[INPUT RECORDS]
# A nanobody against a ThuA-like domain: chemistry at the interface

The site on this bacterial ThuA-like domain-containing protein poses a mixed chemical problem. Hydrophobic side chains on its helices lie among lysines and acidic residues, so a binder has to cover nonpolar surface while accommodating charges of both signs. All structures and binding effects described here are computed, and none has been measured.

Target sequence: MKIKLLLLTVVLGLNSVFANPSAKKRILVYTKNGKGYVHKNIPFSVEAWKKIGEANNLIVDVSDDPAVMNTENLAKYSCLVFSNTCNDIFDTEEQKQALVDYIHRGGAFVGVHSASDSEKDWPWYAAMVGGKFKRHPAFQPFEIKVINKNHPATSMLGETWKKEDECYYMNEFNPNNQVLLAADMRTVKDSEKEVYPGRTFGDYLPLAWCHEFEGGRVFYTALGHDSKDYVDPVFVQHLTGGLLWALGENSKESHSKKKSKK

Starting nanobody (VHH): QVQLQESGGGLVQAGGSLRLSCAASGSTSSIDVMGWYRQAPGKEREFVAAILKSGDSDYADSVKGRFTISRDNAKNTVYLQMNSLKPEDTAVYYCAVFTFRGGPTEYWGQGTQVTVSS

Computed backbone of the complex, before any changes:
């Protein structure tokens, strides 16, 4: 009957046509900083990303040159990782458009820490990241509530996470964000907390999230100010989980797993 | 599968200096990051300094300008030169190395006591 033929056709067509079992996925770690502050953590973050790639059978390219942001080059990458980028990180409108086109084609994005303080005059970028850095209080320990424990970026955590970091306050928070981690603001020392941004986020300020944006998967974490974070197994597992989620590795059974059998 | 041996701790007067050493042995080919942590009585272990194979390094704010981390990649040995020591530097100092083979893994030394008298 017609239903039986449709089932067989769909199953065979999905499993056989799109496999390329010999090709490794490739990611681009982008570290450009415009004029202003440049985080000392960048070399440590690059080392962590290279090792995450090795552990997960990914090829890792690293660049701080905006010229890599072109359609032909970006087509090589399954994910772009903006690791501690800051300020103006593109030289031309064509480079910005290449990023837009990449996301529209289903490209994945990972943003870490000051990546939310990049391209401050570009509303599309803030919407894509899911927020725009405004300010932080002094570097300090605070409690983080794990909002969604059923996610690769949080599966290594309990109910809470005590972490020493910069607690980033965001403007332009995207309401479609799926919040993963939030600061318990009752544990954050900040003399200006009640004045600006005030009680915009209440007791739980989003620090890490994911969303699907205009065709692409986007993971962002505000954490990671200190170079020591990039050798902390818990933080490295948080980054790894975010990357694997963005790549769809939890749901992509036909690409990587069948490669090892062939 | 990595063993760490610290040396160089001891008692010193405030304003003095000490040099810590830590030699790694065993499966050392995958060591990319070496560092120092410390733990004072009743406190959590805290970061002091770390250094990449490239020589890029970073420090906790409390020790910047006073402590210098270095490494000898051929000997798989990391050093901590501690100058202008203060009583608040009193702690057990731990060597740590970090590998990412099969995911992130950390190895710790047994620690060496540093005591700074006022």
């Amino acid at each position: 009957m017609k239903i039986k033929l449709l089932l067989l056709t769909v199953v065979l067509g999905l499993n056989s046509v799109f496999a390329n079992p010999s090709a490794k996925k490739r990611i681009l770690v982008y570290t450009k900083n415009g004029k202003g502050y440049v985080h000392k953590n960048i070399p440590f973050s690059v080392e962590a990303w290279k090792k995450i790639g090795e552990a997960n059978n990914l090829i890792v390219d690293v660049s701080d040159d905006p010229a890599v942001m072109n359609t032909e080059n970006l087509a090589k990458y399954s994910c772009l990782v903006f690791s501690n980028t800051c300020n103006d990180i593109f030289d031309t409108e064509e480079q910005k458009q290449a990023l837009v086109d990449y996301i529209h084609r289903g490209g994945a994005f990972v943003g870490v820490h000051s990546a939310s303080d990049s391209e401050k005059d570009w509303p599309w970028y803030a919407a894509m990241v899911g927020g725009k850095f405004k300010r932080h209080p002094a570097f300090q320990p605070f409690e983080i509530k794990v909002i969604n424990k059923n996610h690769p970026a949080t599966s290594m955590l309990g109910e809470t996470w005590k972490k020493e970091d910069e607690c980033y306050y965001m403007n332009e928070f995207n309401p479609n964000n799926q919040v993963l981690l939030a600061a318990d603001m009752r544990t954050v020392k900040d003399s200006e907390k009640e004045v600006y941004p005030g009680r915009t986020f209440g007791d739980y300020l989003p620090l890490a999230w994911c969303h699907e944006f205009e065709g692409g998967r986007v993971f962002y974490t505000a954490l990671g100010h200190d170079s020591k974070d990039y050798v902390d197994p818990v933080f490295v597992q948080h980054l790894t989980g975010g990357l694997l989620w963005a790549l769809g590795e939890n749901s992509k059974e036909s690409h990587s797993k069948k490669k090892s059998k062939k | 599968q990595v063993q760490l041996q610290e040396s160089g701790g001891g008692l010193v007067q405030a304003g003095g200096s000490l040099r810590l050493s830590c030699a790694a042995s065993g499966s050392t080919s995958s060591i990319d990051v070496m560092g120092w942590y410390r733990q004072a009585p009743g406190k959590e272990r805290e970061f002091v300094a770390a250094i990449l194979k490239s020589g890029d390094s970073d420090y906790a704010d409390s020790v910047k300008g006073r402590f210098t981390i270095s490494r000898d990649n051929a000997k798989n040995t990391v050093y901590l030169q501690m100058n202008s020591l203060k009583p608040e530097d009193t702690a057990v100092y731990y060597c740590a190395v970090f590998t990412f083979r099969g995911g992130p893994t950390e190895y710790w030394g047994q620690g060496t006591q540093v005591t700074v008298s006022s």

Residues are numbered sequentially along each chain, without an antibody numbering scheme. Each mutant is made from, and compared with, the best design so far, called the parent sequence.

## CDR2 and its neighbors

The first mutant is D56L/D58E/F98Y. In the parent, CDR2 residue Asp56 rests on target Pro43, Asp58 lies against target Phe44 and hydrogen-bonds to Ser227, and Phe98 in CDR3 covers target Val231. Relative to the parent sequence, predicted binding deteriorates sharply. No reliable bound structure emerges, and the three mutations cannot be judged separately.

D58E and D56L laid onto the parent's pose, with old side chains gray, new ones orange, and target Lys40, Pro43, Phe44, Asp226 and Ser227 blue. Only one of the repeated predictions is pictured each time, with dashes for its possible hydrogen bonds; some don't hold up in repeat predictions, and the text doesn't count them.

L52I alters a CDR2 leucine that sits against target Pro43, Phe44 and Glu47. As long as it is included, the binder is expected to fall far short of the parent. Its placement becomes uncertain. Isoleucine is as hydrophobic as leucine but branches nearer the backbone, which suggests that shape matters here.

[YOUR INSTRUCTIONS]
Select, from the listing, all lines that include the word "parent".

[RESULT]
Residues are numbered sequentially along each chain, without an antibody numbering scheme. Each mutant is made from, and compared with, the best design so far, called the parent sequence.
The first mutant is D56L/D58E/F98Y. In the parent, CDR2 residue Asp56 rests on target Pro43, Asp58 lies against target Phe44 and hydrogen-bonds to Ser227, and Phe98 in CDR3 covers target Val231. Relative to the parent sequence, predicted binding deteriorates sharply. No reliable bound structure emerges, and the three mutations cannot be judged separately.
D58E and D56L laid onto the parent's pose, with old side chains gray, new ones orange, and target Lys40, Pro43, Phe44, Asp226 and Ser227 blue. Only one of the repeated predictions is pictured each time, with dashes for its possible hydrogen bonds; some don't hold up in repeat predictions, and the text doesn't count them.
L52I alters a CDR2 leucine that sits against target Pro43, Phe44 and Glu47. As long as it is included, the binder is expected to fall far short of the parent. Its placement becomes uncertain. Isoleucine is as hydrophobic as leucine but branches nearer the backbone, which suggests that shape matters here.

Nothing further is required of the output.